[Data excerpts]
▼

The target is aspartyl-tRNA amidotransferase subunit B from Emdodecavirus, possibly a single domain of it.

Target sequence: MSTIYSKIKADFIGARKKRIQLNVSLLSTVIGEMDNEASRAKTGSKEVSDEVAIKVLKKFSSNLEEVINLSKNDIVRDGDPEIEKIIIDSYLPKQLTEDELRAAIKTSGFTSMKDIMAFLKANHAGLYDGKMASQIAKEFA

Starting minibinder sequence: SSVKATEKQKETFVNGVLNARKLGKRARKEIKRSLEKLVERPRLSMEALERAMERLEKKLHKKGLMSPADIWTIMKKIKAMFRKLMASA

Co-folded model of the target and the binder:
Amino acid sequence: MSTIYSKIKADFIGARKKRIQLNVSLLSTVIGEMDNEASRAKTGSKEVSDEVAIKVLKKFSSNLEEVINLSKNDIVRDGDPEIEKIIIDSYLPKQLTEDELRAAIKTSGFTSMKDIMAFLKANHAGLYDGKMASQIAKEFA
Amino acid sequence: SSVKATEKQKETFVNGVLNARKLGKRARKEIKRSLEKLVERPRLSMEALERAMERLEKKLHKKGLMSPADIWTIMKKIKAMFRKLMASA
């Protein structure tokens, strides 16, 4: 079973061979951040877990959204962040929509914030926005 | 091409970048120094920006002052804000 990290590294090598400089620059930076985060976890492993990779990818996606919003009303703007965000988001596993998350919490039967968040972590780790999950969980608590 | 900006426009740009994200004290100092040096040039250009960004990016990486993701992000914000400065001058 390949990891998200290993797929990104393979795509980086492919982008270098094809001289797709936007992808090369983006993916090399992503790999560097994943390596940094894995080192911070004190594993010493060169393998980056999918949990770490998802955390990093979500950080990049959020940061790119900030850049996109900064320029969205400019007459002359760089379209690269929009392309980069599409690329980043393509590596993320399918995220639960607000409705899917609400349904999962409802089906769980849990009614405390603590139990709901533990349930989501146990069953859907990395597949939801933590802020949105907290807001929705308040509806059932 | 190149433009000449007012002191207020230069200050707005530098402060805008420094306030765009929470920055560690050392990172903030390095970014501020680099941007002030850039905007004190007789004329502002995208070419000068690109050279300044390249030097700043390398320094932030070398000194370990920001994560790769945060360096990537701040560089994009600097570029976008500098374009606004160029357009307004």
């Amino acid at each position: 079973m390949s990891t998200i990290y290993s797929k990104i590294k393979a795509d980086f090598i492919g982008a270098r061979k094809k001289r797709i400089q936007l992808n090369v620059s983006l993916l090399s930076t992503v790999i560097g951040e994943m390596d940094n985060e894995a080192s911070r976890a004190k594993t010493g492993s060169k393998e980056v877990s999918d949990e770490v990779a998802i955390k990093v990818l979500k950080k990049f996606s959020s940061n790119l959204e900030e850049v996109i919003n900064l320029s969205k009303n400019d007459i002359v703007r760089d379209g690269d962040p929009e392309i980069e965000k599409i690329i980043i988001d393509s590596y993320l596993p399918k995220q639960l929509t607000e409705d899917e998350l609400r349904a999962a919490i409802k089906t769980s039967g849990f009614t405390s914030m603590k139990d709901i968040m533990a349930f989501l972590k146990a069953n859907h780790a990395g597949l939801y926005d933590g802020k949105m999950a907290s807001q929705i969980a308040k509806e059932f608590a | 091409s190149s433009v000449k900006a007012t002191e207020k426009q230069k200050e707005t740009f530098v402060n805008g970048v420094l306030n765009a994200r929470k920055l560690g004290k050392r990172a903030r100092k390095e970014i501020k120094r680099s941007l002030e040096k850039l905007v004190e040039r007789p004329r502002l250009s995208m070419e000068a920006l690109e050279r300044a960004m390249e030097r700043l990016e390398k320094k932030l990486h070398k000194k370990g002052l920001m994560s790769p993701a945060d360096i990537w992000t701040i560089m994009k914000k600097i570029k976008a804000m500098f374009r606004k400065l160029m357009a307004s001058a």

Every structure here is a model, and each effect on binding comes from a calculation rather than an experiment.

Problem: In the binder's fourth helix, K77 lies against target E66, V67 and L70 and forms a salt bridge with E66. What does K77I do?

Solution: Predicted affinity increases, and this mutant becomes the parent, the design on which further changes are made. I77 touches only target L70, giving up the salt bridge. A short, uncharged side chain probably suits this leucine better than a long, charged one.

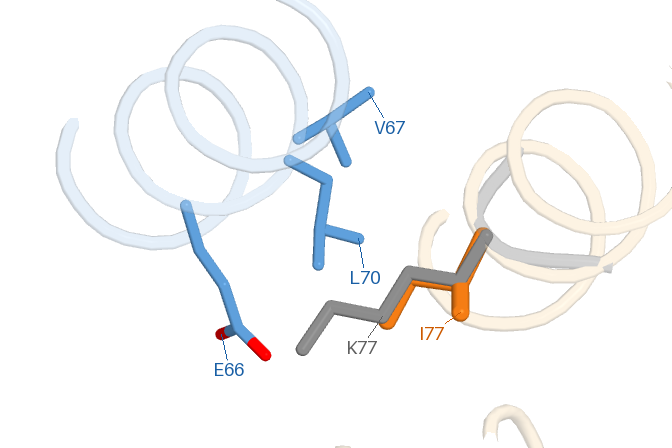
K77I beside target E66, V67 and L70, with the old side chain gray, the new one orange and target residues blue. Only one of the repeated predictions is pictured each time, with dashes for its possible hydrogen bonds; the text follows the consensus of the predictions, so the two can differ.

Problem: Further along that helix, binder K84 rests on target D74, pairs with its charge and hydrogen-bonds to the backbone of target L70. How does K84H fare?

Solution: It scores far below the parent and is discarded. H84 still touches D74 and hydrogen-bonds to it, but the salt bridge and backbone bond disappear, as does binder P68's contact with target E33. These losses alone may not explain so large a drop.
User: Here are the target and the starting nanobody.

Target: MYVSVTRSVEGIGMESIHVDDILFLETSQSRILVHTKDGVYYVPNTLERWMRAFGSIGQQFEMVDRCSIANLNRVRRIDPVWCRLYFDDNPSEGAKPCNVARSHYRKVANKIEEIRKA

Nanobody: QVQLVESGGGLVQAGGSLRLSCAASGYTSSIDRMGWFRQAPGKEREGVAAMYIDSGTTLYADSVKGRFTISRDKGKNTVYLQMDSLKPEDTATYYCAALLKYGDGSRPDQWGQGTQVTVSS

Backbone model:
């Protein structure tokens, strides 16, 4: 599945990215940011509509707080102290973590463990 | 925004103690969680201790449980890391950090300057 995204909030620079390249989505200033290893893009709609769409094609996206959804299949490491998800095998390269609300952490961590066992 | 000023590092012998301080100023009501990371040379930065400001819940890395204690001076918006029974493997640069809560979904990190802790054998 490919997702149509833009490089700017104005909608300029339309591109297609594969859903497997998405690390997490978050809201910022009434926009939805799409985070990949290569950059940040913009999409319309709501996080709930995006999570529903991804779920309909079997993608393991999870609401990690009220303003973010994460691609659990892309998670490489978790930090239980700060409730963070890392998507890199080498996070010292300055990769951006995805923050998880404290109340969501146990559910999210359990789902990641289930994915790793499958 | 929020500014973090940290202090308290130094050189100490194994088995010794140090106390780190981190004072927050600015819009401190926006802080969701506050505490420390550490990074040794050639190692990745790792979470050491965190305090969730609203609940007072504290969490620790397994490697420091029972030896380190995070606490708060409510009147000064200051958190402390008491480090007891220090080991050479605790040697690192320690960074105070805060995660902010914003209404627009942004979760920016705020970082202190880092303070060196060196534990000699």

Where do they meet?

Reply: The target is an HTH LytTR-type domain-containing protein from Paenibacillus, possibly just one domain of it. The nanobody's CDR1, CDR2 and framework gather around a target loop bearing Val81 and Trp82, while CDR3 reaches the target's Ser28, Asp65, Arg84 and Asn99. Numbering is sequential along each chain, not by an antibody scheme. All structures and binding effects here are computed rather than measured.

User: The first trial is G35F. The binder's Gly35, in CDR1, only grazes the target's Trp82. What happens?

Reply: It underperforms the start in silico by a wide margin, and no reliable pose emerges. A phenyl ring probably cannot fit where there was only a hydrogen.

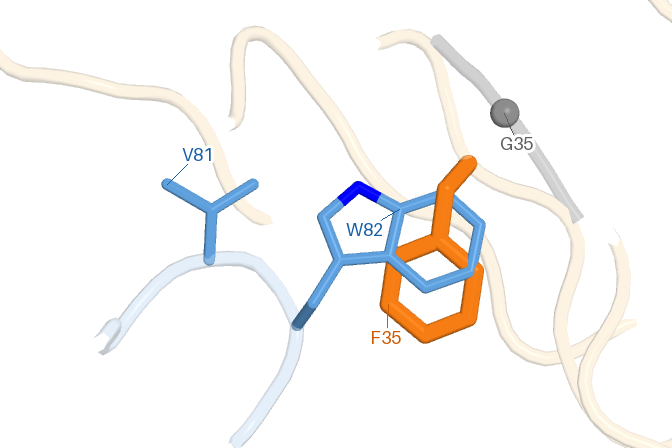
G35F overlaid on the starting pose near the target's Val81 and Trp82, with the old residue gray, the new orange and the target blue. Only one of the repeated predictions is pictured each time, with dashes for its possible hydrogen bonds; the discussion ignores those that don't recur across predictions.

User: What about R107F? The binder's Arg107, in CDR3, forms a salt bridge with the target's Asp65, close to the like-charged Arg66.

▲

● **TASK DETAILS**:
Take every line above that includes "What" and list it.

● **RESPONSE**:
Problem: In the binder's fourth helix, K77 lies against target E66, V67 and L70 and forms a salt bridge with E66. What does K77I do?
User: The first trial is G35F. The binder's Gly35, in CDR1, only grazes the target's Trp82. What happens?
User: What about R107F? The binder's Arg107, in CDR3, forms a salt bridge with the target's Asp65, close to the like-charged Arg66.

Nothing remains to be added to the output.